By difficult I mean almost impossible.
I dearly love Christopher and Kayla. I couldn't love them more if they were my own flesh and blood. They are, as far as I'm concerned, my kids.
That being said, those kids will say anything they think will make the person they're with happy.
If they're with Daddy and I, they'll say bad things about their mother. If they're with their mother and their mother's mother (aka Nana) they'll say bad things about Daddy and I. Case in point: after J and I dropped off the kids last time they were with us everything seemed fine. The day after Nana and the ex-wife told us Christopher told them Daddy and I said they didn't have to listen to Momma or Nana.
J and I have never said that. Ever. As a matter of fact, we have stressed to the kids that, even though it's hard, they should always strive to do as they're told by Momma, Nana, Daddy and I.
It's so frustrating to sit idly by and listen to the kids get so confused by this whole situation.

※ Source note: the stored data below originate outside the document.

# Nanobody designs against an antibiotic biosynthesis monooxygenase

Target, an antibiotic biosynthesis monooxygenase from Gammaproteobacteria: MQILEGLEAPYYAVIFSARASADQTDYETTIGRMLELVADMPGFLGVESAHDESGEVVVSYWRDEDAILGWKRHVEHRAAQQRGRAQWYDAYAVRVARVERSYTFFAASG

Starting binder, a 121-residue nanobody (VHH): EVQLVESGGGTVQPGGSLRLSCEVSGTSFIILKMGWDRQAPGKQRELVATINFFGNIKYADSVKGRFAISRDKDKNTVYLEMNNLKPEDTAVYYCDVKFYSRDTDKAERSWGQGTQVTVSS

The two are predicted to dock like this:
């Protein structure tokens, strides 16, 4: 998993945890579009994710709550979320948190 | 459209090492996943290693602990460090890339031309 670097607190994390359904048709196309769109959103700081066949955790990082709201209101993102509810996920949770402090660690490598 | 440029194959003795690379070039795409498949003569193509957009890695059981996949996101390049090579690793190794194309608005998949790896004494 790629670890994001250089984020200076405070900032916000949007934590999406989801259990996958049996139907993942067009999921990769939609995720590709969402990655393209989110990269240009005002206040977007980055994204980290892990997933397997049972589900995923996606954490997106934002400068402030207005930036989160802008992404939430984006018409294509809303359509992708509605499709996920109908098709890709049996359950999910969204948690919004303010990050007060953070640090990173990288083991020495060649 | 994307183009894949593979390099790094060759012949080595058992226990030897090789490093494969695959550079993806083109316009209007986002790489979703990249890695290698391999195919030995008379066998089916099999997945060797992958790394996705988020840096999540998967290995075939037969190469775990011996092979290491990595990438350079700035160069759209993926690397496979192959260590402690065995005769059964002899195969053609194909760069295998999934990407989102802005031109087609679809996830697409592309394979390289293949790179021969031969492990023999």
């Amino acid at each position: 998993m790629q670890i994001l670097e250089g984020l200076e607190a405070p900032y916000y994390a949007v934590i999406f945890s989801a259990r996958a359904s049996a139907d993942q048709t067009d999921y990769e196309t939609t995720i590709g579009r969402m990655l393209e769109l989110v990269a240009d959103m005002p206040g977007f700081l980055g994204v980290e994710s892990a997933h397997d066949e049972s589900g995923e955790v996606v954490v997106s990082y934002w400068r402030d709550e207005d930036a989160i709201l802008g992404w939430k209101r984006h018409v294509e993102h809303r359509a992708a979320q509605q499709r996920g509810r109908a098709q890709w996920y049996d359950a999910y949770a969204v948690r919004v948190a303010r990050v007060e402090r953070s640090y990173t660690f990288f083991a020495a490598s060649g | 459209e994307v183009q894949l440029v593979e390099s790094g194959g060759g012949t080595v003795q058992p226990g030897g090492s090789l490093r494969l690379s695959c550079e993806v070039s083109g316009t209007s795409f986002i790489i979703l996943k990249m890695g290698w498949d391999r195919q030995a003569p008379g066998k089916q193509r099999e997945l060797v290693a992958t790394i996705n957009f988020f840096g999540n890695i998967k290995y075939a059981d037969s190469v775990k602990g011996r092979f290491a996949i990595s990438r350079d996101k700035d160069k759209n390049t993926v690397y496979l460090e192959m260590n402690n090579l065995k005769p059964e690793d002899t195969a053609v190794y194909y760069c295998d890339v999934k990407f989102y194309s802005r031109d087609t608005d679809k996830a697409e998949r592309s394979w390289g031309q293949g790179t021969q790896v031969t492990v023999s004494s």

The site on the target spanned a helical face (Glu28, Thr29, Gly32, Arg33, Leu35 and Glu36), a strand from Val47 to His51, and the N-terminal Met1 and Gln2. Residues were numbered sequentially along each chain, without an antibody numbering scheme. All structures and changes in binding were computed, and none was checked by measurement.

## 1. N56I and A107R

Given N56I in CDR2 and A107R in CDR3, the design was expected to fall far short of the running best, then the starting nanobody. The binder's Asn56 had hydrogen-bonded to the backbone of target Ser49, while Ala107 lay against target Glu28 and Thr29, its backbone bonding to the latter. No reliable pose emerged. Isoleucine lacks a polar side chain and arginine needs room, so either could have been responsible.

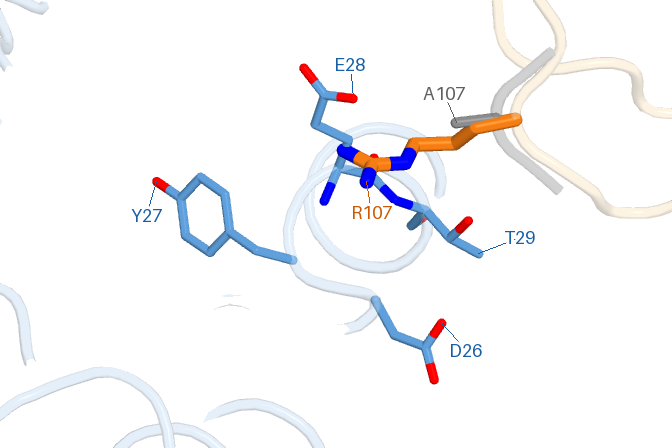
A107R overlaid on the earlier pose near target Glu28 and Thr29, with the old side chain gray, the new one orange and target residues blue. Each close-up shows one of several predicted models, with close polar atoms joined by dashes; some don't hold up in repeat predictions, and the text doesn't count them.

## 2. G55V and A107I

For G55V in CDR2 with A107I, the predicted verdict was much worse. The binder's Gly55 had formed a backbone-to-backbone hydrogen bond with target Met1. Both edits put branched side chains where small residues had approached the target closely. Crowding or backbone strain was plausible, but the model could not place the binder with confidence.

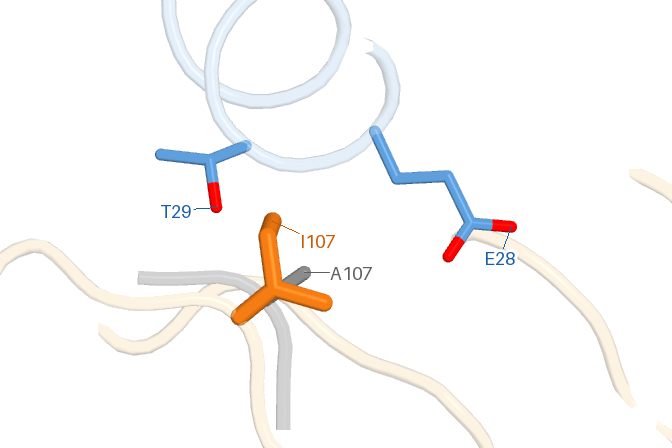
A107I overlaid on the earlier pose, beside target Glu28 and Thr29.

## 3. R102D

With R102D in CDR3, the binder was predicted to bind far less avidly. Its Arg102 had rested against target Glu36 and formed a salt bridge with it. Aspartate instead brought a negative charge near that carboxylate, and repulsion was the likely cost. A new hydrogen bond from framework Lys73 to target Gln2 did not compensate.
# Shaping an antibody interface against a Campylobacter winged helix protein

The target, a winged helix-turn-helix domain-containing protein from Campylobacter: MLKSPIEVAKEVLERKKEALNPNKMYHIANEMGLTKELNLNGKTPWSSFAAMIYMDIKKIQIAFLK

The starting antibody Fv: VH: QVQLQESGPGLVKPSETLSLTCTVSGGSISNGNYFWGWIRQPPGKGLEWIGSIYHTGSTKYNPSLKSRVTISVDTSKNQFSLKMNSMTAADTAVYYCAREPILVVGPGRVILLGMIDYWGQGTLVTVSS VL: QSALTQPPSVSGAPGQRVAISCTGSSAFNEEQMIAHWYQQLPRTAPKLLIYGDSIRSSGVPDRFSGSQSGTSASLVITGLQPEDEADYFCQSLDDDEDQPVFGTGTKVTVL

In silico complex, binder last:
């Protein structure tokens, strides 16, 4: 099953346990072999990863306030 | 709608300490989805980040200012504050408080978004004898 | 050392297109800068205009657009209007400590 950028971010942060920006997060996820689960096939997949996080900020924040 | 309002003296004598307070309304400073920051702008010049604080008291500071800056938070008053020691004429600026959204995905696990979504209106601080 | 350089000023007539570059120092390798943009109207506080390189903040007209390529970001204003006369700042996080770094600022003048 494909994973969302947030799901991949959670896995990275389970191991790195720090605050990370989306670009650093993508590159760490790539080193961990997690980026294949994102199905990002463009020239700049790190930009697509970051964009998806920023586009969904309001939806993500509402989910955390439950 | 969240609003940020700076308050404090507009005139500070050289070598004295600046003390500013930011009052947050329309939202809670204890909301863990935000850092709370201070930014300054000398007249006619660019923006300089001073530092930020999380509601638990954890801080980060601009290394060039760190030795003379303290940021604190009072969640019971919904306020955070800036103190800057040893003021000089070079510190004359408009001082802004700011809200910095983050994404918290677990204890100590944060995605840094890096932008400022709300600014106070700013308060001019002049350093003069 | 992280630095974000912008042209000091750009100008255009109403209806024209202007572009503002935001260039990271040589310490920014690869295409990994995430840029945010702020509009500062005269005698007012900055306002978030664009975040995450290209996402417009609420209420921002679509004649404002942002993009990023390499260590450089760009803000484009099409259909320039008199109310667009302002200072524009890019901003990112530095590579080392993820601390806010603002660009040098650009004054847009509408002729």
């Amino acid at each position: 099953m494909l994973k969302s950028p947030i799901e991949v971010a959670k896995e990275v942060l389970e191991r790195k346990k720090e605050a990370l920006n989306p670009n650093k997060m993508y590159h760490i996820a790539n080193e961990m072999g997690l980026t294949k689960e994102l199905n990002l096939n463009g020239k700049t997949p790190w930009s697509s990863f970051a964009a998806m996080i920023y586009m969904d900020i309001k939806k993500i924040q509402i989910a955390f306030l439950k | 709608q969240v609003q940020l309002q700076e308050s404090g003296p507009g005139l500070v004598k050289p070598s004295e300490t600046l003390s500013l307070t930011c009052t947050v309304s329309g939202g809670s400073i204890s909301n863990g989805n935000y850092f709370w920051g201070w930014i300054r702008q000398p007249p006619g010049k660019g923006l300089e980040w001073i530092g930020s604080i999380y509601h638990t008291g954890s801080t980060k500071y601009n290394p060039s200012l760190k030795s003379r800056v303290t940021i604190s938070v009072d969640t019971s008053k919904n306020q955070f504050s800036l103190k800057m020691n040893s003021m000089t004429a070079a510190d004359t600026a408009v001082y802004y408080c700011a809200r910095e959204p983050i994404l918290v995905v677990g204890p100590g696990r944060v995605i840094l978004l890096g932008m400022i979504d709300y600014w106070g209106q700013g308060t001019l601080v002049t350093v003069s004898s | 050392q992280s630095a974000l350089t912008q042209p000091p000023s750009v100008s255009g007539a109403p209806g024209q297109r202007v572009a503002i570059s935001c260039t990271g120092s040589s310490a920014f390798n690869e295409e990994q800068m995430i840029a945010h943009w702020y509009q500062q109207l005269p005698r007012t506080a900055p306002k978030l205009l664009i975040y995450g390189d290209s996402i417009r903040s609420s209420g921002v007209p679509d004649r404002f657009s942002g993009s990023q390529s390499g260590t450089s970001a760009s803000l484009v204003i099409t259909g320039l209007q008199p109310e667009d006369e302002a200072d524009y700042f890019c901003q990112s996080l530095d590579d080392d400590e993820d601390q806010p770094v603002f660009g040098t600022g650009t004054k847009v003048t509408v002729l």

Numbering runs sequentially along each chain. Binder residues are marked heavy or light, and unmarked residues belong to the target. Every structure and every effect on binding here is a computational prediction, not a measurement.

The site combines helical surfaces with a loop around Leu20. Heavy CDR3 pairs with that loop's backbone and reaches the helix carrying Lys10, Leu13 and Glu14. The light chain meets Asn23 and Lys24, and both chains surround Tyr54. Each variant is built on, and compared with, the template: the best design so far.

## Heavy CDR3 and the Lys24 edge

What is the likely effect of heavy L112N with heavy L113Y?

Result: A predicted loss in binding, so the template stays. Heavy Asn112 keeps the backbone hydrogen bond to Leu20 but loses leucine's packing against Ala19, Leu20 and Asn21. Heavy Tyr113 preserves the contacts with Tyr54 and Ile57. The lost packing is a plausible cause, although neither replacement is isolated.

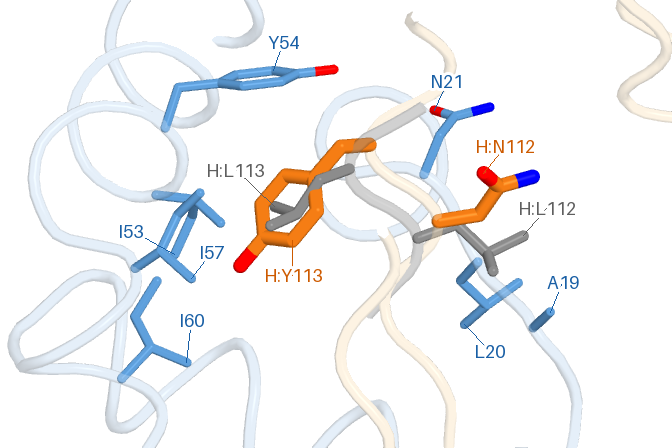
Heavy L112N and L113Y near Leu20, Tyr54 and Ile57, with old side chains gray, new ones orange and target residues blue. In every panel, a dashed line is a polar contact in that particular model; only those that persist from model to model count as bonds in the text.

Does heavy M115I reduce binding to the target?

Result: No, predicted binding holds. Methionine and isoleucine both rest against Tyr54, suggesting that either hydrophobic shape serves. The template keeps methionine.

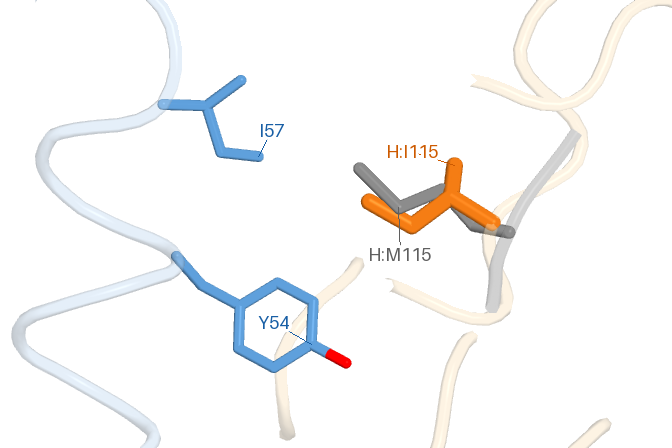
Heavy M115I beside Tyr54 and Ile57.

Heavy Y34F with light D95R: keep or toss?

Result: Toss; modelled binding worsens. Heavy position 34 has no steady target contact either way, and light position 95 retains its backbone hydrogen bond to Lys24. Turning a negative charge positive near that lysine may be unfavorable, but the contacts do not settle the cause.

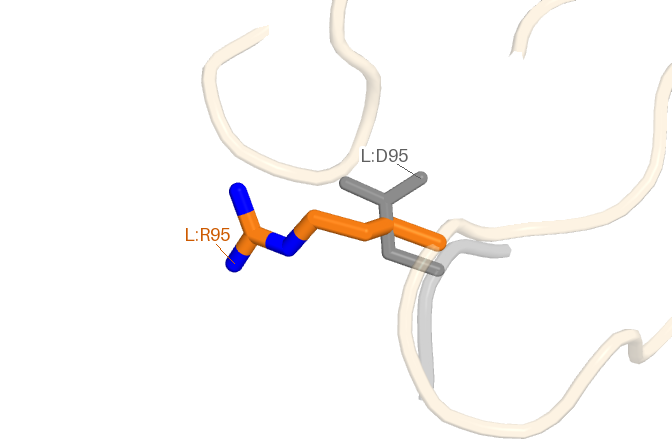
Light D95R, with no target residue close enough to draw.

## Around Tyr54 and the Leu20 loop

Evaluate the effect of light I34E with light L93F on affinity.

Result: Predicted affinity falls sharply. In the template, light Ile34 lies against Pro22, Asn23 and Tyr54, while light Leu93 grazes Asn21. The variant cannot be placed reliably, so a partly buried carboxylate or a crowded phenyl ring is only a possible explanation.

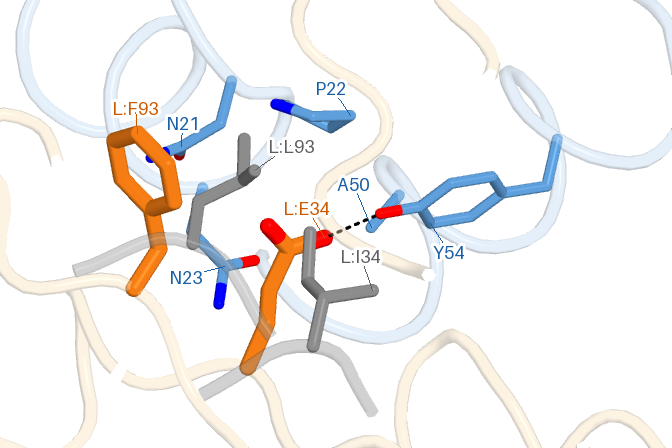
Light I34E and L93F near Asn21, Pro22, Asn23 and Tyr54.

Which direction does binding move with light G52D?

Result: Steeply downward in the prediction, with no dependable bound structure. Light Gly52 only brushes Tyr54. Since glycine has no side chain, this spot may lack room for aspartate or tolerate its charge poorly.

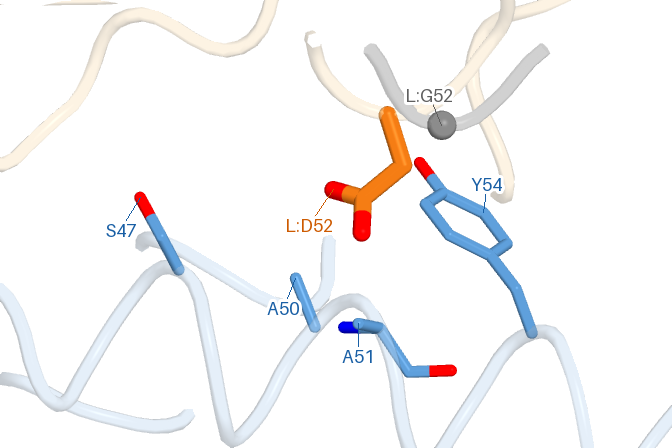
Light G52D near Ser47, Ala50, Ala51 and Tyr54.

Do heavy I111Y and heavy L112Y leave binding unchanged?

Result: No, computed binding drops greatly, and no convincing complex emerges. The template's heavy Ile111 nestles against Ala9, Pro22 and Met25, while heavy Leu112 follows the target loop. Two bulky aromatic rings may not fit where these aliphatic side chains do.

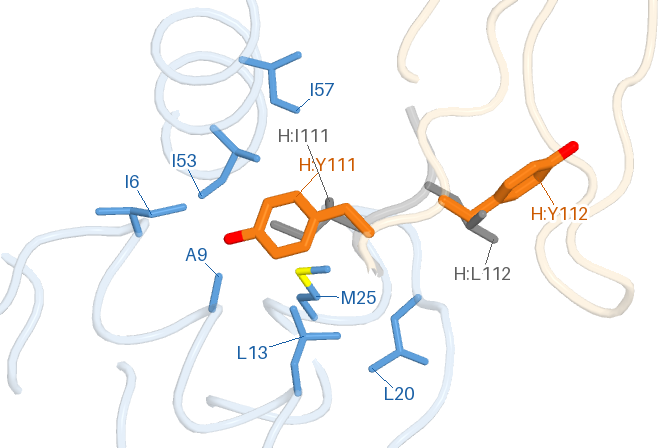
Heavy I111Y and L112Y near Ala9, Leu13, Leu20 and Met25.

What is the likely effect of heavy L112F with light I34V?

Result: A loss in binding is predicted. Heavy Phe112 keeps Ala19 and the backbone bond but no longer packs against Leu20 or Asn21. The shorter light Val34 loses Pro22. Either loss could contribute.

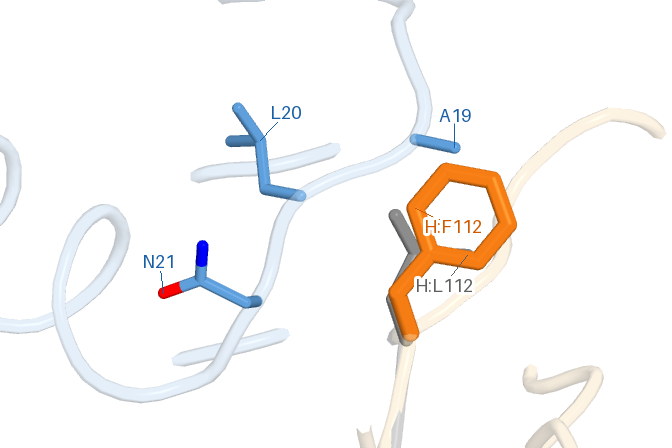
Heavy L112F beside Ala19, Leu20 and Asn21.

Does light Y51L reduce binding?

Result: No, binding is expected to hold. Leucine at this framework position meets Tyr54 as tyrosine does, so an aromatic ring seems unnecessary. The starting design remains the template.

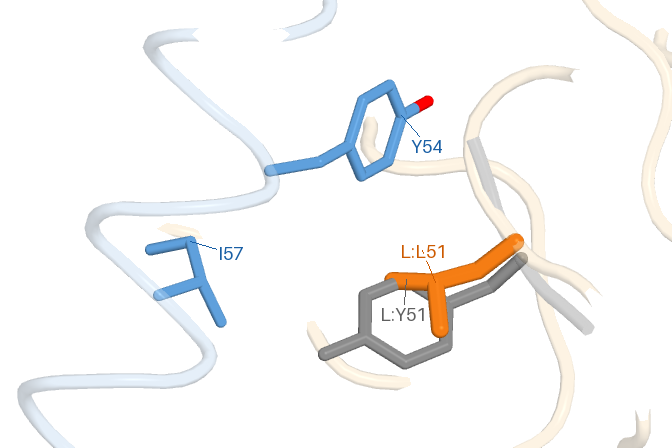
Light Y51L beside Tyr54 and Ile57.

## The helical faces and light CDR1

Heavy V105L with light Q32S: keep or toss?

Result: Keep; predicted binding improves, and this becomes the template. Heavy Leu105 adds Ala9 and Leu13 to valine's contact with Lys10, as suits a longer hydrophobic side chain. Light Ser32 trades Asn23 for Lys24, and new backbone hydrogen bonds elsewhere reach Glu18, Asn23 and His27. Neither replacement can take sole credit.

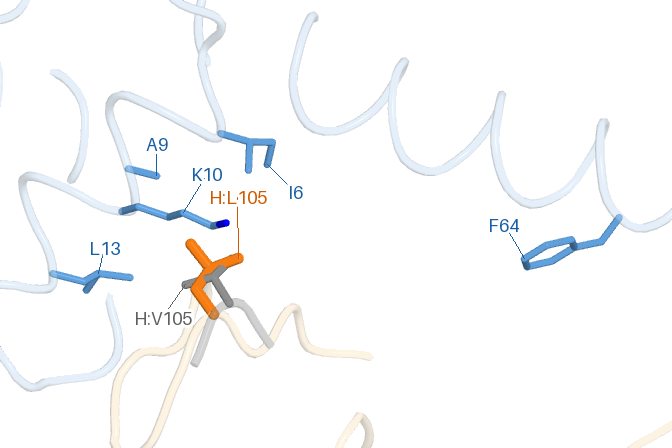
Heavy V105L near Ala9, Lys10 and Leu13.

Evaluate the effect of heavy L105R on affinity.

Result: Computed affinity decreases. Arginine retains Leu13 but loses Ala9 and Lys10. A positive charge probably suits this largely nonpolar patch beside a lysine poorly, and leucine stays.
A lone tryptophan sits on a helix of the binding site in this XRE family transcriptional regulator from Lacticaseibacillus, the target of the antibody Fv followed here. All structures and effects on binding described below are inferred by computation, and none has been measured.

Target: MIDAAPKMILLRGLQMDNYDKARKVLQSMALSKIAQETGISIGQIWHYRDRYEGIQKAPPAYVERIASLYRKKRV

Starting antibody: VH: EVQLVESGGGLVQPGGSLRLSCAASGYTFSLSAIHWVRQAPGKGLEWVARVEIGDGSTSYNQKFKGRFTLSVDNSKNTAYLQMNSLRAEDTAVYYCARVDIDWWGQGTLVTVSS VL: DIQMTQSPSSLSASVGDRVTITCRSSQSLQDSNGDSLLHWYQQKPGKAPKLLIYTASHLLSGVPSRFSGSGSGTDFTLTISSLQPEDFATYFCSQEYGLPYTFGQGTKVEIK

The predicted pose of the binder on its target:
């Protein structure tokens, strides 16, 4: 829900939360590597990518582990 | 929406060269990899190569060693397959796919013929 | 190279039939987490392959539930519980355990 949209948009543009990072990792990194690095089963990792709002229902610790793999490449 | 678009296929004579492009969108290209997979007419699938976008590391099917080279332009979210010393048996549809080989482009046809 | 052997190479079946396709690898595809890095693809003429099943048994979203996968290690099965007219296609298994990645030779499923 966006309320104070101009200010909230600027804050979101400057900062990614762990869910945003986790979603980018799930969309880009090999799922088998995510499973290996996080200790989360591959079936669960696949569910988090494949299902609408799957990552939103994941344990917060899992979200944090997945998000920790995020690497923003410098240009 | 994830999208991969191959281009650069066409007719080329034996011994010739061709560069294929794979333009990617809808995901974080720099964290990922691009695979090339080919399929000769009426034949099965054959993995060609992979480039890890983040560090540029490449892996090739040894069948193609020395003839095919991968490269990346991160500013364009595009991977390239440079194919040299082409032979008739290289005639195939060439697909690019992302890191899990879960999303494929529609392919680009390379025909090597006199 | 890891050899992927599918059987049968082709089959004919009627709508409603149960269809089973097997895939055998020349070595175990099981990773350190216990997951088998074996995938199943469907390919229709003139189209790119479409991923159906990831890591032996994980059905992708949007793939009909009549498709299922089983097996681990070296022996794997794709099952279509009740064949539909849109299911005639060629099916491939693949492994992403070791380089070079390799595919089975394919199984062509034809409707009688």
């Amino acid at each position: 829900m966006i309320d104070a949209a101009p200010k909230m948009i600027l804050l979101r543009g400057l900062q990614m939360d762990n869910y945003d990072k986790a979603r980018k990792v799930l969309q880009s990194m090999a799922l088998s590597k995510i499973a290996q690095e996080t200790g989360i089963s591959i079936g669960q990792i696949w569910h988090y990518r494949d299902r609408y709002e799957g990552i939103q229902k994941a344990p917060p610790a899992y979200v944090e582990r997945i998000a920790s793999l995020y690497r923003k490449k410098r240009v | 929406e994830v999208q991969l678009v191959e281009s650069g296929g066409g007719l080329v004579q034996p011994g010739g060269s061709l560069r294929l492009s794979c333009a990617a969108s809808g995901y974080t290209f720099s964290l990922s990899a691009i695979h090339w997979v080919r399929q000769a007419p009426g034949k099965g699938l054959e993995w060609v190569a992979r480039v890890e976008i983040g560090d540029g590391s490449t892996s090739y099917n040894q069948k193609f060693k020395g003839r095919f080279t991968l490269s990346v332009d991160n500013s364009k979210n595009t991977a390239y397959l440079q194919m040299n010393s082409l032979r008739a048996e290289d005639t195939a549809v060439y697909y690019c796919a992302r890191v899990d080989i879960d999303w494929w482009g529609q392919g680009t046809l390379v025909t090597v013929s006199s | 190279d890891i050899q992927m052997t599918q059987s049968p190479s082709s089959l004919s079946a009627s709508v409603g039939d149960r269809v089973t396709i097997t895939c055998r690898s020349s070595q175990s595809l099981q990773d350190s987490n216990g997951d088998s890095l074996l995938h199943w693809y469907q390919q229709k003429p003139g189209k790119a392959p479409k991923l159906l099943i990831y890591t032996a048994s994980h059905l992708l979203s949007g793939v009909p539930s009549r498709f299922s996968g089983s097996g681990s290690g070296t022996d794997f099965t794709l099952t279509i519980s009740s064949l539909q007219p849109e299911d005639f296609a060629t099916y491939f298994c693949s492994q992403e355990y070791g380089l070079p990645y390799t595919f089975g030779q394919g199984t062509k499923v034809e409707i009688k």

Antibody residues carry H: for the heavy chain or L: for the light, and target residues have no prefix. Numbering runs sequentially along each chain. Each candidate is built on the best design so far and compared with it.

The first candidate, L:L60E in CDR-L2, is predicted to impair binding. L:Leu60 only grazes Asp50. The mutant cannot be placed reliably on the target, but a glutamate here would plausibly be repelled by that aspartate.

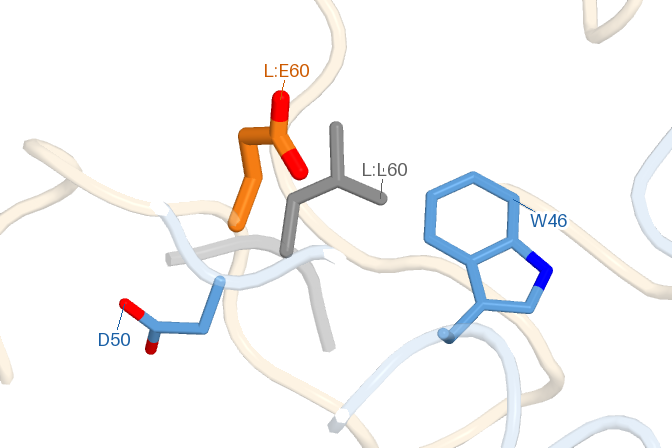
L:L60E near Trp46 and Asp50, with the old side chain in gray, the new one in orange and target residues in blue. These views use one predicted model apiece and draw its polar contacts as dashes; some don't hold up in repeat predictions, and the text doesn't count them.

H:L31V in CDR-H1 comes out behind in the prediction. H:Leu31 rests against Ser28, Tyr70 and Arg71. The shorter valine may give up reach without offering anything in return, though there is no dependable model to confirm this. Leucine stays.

No matter how much we stress that the kids should always be honest no matter what, they'll still say things. They're kids. They'll do that. They're confused and are trying so very hard to make everyone happy.
Their mother should know that. So should their Nana. As adults it's our job to know what's going on with our kids. It's our job to make sure we don't speak badly about the other parent around the kids - no matter how tempting it may be. It's our job to make sure the kids are happy, healthy and safe.
Isn't it?!
So why is the ex-wife coming to me and telling me that Christopher is telling her tons of bad things about Daddy (aka J ) and I? Doesn't she know kids will say anything to make us seem happy to them - they'll tell us anything they think will please us?
I need help with this. I need a friend who's gone thru the same thing I'm going thru. I need a friend who can sit there and listen to me cry about this, beat my head against the wall and scream, rant, and rave. I need a friend who's going to understand me when I go crazy and tell me that it's still going to be alright - that things will get better.
Any takers?
*sigh*
In other news, work is doing great. Both the customers and they employers love me there. Truly. I had a customer today give me one of the best compliments. This lady has been coming in for as long as I've been there - probably longer. Her husband is terminally ill and she has 7 kids, one of which is very sick. She pulled me aside today to tell me that no matter what kind of day she's having, I always brighten her day and make her feel valued, special, and pretty. She commented that sometimes when she's having a particularly difficult day she will find me simply for that reason - to help her to feel better.
Do you guys have any idea how wonderful that makes me feel?! I love that I can help someone feel better about life, to make a difference.
Anyway, I have a major migraine that isn't going away and I have to get up early for work tomorrow, so I hope everyone has a wonderful day today....er, night tonight.... or whatever it is for you.